By the time I was in my early twenties, my natural chestnut-brown had begun to fade, and for a brief, shining moment, this worked for me; all of the colors within the spectrum of human hair color lived together in peace on my cranium at once. I remember a trip to Worlds of Fun with a boy I was goo-goo over, and him sitting behind me on the Viking’s Voyager and telling me how beautiful my hair was; “It’s every color in the world!”

This lasted, like, a year. Tops.

Then, it was a matter of coming to terms with the idea of coloring it every 4-6 weeks for the rest of my life. No problem. Except it costs how much? Okay, I’ll learn to do it myself. And don’t forget not to dye it green by accident, the day before being a bridesmaid! Or get busy and go a couple weeks too long between dye jobs, unless I feel like rocking a skunk ‘do. And forget about having long hair anymore; soaking it in chemicals that regularly is not exactly conducive to glorious long locks, I do not care what Sarah Jessica Parker says to the contrary. And God help you if you want to flat-iron or curl it.

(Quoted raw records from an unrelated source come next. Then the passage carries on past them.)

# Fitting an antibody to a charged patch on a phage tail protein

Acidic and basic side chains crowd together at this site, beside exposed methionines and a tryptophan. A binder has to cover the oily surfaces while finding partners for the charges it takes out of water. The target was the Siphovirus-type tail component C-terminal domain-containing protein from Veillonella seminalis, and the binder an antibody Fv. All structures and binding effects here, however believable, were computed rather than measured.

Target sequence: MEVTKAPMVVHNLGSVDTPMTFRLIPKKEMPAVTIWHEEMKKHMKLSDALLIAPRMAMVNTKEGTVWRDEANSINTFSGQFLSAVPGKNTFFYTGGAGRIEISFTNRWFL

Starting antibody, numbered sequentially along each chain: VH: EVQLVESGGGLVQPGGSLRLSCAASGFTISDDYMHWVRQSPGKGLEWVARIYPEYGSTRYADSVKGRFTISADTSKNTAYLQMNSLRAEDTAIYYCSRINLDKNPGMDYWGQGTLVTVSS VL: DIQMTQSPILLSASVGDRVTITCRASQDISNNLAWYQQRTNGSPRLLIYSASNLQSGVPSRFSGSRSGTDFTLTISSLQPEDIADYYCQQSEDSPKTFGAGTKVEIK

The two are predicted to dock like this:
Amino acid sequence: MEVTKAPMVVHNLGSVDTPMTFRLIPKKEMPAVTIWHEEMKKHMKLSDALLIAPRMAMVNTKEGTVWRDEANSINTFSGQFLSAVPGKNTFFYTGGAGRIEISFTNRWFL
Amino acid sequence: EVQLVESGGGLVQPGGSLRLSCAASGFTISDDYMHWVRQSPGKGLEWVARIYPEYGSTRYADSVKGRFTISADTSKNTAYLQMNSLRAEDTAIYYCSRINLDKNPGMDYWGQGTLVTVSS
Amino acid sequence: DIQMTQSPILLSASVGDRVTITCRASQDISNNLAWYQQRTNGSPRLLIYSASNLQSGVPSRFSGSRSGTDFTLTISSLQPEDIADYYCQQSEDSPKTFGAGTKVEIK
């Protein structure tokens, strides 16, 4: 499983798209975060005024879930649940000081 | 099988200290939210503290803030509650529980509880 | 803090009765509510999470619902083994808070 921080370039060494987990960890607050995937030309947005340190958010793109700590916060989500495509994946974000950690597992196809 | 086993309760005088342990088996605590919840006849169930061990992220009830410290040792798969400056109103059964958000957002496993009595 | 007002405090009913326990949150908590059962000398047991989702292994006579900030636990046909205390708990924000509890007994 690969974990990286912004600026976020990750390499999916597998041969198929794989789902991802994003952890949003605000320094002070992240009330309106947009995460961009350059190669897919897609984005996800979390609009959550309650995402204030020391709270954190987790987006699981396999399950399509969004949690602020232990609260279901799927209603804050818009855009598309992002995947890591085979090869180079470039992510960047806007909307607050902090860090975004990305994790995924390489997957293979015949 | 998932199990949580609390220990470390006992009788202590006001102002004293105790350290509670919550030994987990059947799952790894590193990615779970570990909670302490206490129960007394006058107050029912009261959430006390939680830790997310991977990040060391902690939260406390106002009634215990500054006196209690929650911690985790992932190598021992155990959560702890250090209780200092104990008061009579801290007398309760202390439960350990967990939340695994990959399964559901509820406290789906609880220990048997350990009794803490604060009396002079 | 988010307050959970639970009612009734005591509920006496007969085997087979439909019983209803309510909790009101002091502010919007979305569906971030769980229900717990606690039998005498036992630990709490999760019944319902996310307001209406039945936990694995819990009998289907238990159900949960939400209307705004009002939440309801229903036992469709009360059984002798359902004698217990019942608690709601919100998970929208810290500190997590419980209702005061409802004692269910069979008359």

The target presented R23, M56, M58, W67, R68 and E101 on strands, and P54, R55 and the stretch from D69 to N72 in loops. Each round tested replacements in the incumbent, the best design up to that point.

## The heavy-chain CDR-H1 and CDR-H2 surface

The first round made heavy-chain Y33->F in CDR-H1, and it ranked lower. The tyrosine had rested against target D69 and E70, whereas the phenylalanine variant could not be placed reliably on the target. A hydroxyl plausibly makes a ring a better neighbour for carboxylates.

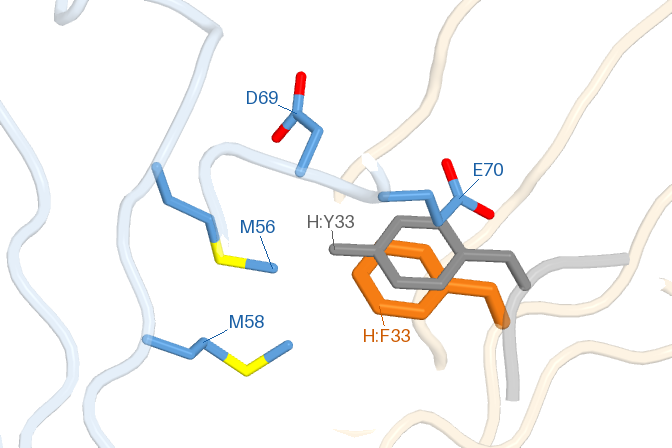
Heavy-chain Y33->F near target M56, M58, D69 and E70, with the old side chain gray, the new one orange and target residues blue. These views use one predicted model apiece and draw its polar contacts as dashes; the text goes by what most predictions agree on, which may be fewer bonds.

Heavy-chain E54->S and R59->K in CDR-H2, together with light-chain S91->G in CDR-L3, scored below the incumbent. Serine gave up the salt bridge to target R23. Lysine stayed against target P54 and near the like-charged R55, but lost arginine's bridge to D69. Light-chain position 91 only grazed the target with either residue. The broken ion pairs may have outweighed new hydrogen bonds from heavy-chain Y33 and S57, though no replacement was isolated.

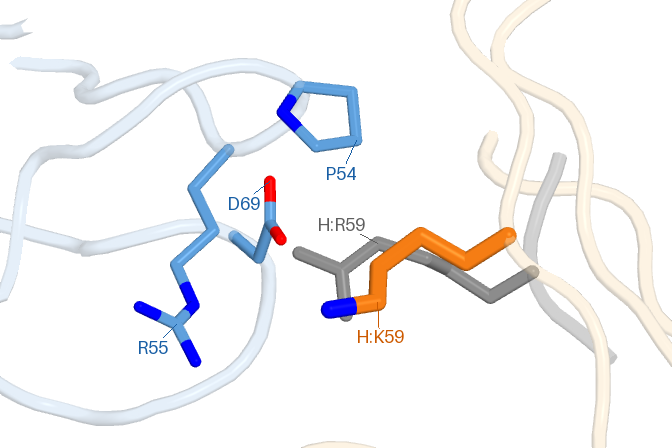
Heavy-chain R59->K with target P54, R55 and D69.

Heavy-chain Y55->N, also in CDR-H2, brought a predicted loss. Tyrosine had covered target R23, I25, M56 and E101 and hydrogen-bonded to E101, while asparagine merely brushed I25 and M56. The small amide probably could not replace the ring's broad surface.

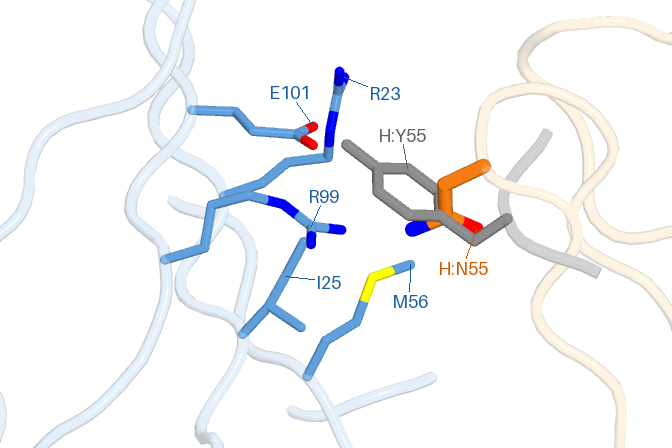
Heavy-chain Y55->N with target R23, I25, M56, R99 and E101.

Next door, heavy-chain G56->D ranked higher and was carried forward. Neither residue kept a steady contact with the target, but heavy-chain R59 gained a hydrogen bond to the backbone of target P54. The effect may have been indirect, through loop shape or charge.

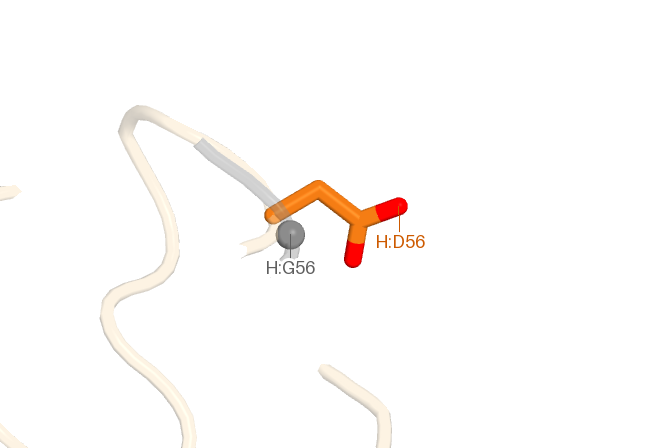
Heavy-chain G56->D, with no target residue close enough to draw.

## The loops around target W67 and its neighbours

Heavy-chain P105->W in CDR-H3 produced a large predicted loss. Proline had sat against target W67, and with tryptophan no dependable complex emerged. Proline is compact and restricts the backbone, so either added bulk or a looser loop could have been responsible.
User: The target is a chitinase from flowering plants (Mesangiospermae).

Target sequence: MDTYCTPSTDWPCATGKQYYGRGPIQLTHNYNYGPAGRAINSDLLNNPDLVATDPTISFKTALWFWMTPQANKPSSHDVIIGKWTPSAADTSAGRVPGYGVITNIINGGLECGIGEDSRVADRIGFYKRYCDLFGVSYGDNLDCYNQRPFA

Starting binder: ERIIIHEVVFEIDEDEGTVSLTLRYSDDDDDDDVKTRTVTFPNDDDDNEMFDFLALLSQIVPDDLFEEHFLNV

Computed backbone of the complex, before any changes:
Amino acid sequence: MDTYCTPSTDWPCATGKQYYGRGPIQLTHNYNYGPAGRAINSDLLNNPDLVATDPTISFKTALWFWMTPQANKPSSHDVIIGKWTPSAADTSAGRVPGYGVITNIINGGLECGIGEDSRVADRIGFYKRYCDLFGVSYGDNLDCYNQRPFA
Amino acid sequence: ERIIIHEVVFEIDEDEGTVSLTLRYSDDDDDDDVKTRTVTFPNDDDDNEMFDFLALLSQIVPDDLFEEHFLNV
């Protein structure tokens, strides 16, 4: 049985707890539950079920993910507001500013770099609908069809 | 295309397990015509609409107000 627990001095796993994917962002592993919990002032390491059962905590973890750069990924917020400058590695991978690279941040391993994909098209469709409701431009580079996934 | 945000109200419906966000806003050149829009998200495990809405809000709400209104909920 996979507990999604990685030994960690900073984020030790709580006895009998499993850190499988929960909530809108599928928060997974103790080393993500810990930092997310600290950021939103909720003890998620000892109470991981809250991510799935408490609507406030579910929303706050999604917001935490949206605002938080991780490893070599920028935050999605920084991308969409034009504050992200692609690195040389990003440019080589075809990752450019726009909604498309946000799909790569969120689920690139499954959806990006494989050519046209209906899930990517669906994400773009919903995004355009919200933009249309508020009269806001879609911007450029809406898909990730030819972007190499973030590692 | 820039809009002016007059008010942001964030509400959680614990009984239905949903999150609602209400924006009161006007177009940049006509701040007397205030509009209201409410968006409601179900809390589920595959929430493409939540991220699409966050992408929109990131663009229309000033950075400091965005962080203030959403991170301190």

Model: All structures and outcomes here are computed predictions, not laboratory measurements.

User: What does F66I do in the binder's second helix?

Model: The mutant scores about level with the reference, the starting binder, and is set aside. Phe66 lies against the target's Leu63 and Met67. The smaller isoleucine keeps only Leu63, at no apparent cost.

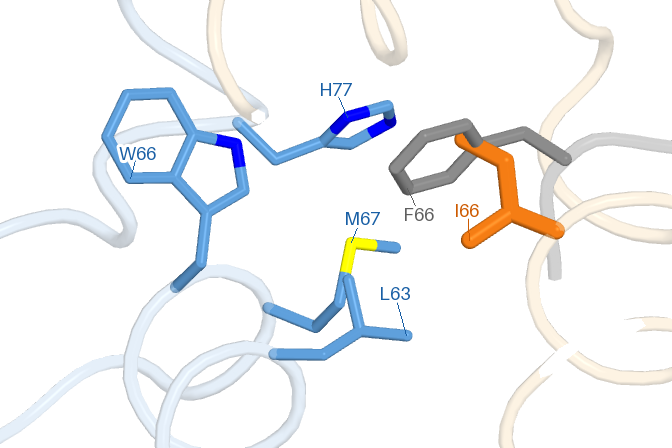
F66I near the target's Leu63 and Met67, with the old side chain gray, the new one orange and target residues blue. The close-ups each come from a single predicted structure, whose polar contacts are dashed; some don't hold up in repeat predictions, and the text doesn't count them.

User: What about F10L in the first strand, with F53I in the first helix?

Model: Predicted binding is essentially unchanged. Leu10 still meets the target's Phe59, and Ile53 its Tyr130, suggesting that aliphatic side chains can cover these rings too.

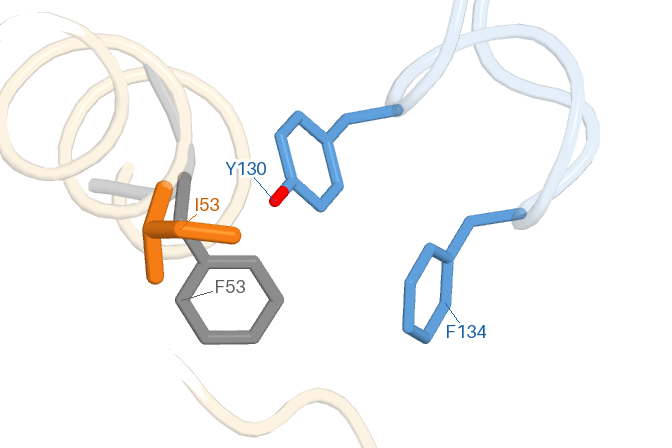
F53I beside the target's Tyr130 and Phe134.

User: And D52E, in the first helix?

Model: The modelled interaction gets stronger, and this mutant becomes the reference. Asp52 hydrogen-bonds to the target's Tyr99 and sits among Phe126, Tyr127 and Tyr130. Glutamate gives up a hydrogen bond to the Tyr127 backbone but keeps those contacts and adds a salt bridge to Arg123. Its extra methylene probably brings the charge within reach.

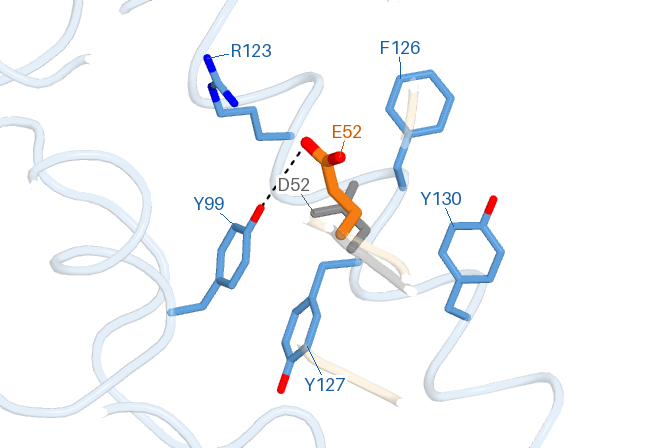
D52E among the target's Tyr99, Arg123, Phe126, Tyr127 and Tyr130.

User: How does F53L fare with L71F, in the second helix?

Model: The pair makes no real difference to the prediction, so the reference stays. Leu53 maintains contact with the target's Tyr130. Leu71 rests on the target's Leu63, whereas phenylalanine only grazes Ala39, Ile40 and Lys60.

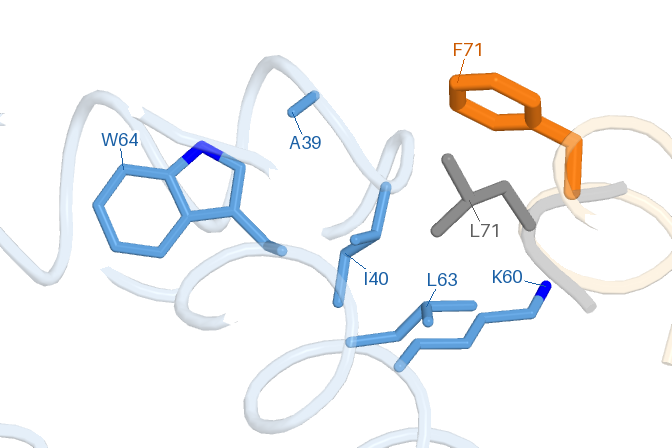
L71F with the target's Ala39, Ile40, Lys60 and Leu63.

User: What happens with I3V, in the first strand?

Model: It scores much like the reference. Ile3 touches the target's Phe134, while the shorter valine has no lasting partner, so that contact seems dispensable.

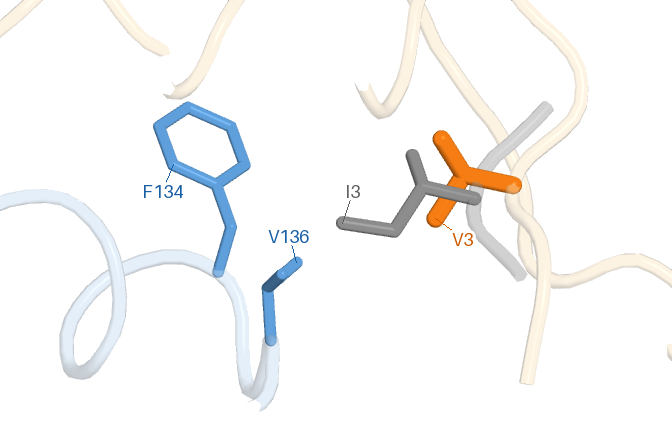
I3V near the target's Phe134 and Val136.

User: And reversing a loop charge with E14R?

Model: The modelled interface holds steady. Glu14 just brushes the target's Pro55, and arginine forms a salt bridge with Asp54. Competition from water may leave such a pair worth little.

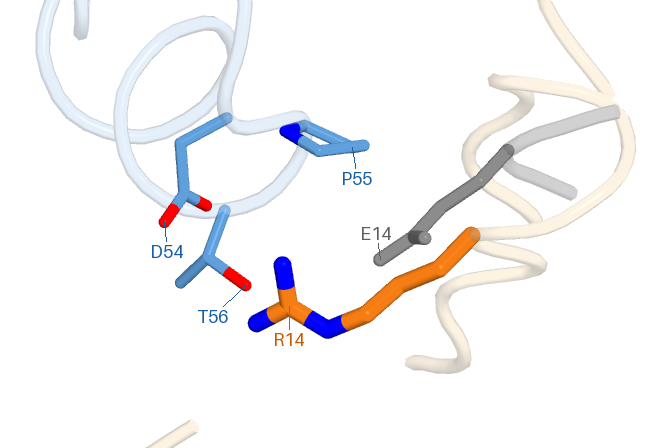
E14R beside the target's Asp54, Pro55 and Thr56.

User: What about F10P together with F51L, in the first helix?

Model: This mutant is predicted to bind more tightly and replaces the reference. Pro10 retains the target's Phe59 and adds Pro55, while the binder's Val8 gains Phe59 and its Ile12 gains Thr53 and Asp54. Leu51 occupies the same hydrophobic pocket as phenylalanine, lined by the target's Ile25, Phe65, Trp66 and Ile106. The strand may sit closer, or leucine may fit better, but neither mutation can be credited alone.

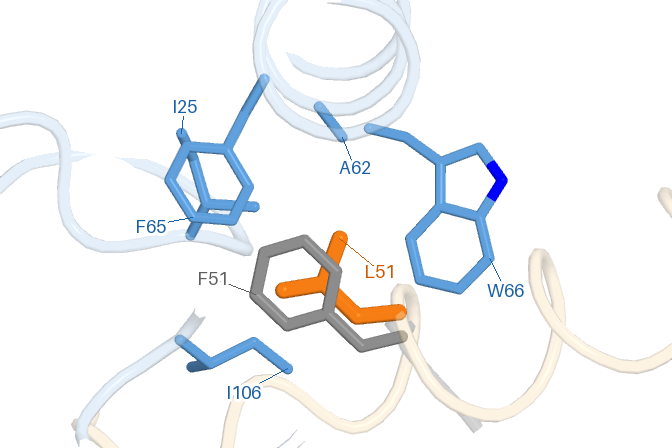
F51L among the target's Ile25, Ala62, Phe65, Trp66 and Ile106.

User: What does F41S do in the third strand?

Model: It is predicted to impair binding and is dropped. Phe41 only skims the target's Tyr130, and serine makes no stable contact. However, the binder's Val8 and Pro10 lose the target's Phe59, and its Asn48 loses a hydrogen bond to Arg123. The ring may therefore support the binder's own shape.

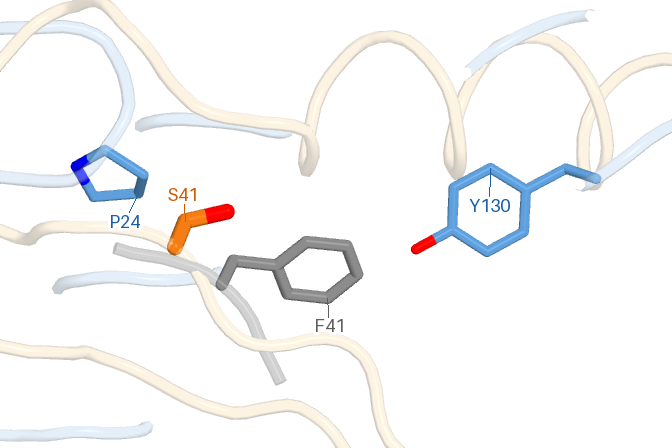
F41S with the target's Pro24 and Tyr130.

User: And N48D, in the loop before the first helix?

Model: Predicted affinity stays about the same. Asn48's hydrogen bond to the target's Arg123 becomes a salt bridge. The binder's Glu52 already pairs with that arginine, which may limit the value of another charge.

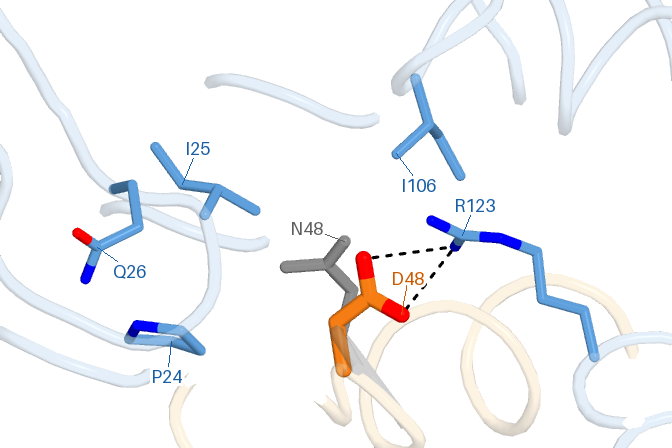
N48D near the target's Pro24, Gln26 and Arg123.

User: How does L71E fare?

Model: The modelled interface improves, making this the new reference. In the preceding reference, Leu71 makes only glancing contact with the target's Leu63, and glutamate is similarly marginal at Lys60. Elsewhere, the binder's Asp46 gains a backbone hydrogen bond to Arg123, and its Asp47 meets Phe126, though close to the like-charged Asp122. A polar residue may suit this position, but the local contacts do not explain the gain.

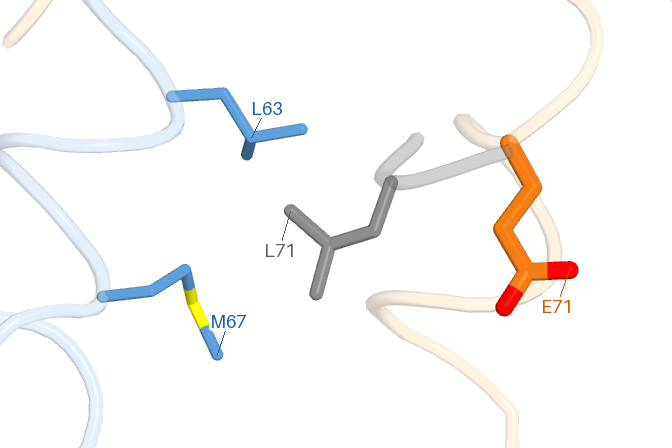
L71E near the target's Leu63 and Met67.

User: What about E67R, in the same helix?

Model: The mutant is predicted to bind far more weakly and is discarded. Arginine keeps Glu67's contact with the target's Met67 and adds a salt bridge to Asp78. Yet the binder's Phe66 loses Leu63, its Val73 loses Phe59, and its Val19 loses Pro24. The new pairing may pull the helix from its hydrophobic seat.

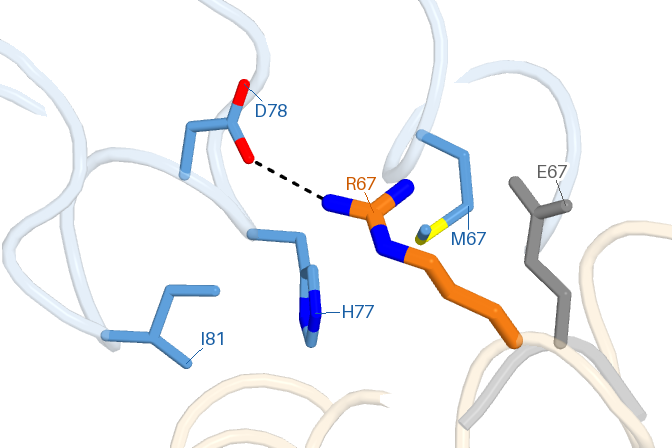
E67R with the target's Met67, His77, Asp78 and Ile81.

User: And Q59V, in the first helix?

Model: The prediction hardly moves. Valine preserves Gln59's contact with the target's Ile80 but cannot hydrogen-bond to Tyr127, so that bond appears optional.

Face it, sad sack; you got one option. Short and wavy. Shut up and deal.

I love it when I tell people how gray I am naturally; it serves to find out lots of interesting information about them that I may or may not have cared to know.

Like, how out of touch with reality are they? JD’s father once told me he likes “the natural look, with that streak of gray in front.” This from the man who told JD “You’re such a talented singer; why don’t you just get a record contract?”

Oh, how I wish it were that simple, like growing a silver racing stripe framing my face, a la Stacy London. No, no, no. It’s like this:

Only with gray Play-Doh. And slightly less facial hair.

Listen, if I were lucky enough to have been born with olive skin and brown eyes, I might be okay with letting go and letting it do its thing. Or if it grew in all luminous and silver. But alas; as y'all should know by now, I am completely devoid of natural coloring of any kind. If the hair were white, too, I'm afraid I might look like the Headless Horseman. I'm already scary enough to children, aren't I?

So let the old girl have her last few years of vanity, please? I'll look like Ed Asner soon enough.

I'm interested to know what my readers plan on doing with the impending gray? Are you ballsy enough to go for the full monty?